The opinions set forth above are subject to the effects of (a) bankruptcy, insolvency, fraudulent conveyance, fraudulent transfer, reorganization, moratorium and other similar laws relating to or affecting the enforcement of creditors’ rights generally; (b) general equitable principles (whether considered in a proceeding in equity or at law); (c) an implied covenant of good faith and fair dealing; (d) provisions of law that require that a judgment for money damages rendered by a court in the United States be expressed only in United States dollars; (e) limitations by any governmental authority that limit, delay or prohibit the making of payments outside the United States; and (f) generally applicable laws that (1) provide for the enforcement of oral waivers or modifications where a material change of position in reliance thereon has occurred or provide that a course of performance may operate as a waiver, (2) limit the availability of a remedy under certain circumstances where another remedy has been elected, (3) limit the enforceability of provisions releasing, exculpating or exempting a party from, or requiring indemnification of a party for, liability for its own action or inaction, to the extent the action or inaction involves negligence, gross negligence, recklessness, willful misconduct or unlawful conduct, (4) may, where less than all of a contract may be unenforceable, limit the enforceability of the balance of the contract to circumstances in which the unenforceable portion is not an essential part of the agreed-upon exchange, (5) may limit the enforceability of provisions providing for compounded interest, imposing increased interest rates or late payment charges upon delinquency in payment or default or providing for liquidated damages or for premiums or penalties upon acceleration, or (6) limit the waiver of rights under usury laws.  Furthermore, the manner in which any particular issue relating to the opinions would be treated in any actual court case would depend in part on facts and circumstances particular to the case and would also depend on how the court involved chose to exercise the wide discretionary authority generally available to it.  We express no opinion as to the effect of Section 210(p) of the Dodd-Frank Wall Street Reform and Consumer Protection Act of 2010, as amended.
 


February 19, 2025
Page 4
 
 
The Company has informed us that it intends to issue the Securities from time to time on a delayed or continuous basis, and this opinion is limited to the laws, including the rules and regulations, as in effect on the date hereof.  We understand that prior to issuing any Securities, the Company will afford us an opportunity to review all operative documents pursuant to which such Securities are to be issued (including the applicable prospectus supplement) and will file such supplement or amendment to this opinion (if any) as we may reasonably consider necessary or appropriate by reason of the terms of such Securities.

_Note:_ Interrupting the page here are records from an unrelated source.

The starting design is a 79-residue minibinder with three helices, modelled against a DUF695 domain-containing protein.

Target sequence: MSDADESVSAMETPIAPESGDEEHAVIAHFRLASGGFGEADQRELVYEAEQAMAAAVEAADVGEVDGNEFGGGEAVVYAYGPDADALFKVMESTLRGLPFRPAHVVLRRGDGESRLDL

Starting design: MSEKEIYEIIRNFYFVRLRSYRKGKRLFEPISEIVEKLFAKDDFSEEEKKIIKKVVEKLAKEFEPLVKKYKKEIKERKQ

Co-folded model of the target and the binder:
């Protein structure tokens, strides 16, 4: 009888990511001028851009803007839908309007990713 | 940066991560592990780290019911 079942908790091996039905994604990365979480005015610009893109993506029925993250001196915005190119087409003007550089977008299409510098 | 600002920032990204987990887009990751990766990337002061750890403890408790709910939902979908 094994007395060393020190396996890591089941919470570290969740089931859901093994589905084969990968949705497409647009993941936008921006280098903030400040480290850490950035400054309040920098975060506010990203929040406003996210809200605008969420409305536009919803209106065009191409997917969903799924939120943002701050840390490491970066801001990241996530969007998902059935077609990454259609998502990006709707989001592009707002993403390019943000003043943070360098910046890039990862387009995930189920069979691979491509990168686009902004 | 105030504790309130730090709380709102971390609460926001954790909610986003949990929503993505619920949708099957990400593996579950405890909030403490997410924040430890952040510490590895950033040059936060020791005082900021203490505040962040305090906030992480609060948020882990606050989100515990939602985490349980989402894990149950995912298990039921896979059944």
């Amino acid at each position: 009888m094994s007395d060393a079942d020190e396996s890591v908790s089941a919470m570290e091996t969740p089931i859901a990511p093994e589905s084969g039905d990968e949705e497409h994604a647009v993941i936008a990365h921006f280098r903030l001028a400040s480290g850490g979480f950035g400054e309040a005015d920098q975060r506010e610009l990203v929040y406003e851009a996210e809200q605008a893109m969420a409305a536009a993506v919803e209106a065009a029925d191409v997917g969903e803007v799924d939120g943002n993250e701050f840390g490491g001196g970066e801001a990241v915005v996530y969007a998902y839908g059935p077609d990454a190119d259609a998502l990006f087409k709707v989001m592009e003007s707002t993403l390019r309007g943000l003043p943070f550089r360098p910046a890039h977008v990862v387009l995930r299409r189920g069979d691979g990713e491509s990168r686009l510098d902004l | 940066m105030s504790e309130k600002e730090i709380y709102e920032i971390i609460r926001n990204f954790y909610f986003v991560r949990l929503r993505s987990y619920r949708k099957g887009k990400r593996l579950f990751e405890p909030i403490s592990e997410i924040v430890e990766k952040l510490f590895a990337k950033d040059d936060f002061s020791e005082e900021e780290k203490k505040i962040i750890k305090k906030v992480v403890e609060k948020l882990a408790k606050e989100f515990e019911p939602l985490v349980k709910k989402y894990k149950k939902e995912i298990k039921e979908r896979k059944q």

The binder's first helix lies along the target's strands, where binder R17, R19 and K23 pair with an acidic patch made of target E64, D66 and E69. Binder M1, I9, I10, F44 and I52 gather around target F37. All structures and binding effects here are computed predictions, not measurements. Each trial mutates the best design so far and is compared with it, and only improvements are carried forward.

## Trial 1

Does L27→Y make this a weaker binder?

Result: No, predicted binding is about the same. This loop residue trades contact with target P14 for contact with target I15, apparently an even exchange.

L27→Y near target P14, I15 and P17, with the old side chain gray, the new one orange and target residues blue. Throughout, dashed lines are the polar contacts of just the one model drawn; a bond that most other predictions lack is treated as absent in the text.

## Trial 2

We express no opinion as to whether, or the extent to which, the laws of any particular jurisdiction apply to the subject matter hereof, including, without limitation, the enforceability of the governing law provision contained in any Securities and their governing documents. We express no opinion as to the ability of another court, federal or state, to accept jurisdiction and/or venue in the event the chosen court is unavailable for any reason, including, without limitation, natural disaster, act of God, human health or safety reasons (including a pandemic) or otherwise.

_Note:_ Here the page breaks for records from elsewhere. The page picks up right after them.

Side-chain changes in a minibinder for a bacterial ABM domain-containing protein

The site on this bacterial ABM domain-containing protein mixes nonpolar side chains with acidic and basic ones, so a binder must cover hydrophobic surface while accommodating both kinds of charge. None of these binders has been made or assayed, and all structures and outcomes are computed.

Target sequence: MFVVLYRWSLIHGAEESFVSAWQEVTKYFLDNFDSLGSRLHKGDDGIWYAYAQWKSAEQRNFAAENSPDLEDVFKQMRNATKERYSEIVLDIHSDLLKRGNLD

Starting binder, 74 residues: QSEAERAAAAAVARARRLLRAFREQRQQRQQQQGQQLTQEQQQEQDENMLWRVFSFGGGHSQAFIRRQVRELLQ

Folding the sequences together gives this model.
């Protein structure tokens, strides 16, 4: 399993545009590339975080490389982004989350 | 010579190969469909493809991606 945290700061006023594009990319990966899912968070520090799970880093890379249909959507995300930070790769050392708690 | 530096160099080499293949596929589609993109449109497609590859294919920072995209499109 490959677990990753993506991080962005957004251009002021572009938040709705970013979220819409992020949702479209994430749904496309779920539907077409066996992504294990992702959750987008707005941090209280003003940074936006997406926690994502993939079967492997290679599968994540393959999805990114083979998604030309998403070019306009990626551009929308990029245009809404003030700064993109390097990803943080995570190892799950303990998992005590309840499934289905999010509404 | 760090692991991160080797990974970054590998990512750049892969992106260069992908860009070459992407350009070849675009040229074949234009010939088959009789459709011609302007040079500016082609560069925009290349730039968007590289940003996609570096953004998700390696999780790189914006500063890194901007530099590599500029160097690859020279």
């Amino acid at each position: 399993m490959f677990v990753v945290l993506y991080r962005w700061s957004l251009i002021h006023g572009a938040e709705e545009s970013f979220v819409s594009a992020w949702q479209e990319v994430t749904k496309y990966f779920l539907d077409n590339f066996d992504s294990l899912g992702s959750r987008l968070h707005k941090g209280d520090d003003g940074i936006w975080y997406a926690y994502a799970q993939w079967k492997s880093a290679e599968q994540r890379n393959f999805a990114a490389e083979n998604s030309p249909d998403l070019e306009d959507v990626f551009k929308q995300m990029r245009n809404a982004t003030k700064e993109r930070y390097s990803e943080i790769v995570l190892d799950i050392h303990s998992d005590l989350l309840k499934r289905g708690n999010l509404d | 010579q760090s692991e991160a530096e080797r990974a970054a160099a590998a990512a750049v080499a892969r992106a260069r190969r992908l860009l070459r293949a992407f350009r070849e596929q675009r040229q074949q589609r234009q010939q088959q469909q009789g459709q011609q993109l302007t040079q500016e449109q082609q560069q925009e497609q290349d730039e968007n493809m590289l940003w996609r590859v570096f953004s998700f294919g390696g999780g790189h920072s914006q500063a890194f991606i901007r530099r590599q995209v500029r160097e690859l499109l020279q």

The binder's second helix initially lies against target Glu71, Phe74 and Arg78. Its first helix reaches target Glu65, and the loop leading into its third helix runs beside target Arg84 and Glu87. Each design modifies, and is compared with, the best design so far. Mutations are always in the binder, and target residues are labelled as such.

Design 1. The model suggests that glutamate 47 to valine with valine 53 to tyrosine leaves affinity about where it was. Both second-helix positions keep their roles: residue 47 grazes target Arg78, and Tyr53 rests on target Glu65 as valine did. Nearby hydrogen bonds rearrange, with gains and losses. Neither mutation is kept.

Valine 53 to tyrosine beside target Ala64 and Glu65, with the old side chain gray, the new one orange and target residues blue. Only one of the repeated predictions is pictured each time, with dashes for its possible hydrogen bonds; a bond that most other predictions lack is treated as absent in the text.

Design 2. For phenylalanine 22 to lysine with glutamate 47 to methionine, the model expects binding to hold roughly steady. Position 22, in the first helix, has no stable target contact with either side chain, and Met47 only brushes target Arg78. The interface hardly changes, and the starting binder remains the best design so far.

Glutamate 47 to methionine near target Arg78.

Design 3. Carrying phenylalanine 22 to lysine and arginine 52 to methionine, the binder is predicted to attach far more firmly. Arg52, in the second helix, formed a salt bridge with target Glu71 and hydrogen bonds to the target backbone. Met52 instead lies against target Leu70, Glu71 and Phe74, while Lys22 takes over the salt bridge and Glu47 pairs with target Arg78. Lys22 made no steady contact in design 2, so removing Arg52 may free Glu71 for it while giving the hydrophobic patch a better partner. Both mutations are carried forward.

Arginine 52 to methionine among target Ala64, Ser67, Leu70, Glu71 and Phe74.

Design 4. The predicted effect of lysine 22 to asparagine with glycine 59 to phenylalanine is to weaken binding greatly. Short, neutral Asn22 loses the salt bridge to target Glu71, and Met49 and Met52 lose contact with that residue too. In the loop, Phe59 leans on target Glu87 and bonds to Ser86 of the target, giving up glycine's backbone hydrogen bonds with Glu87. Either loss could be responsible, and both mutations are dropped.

This letter speaks only as of its date and is delivered in accordance with the requirements of Item 601(b)(5) of Regulation S-K under the Act.  We hereby consent to the filing of copies of this opinion letter as an exhibit to the Registration Statement and to the use of our name in the prospectus forming a part of the Registration Statement under the caption “Legal Matters.”  In giving this consent, we do not thereby admit that we are within the category of persons whose consent is required under Section 7 of the Act.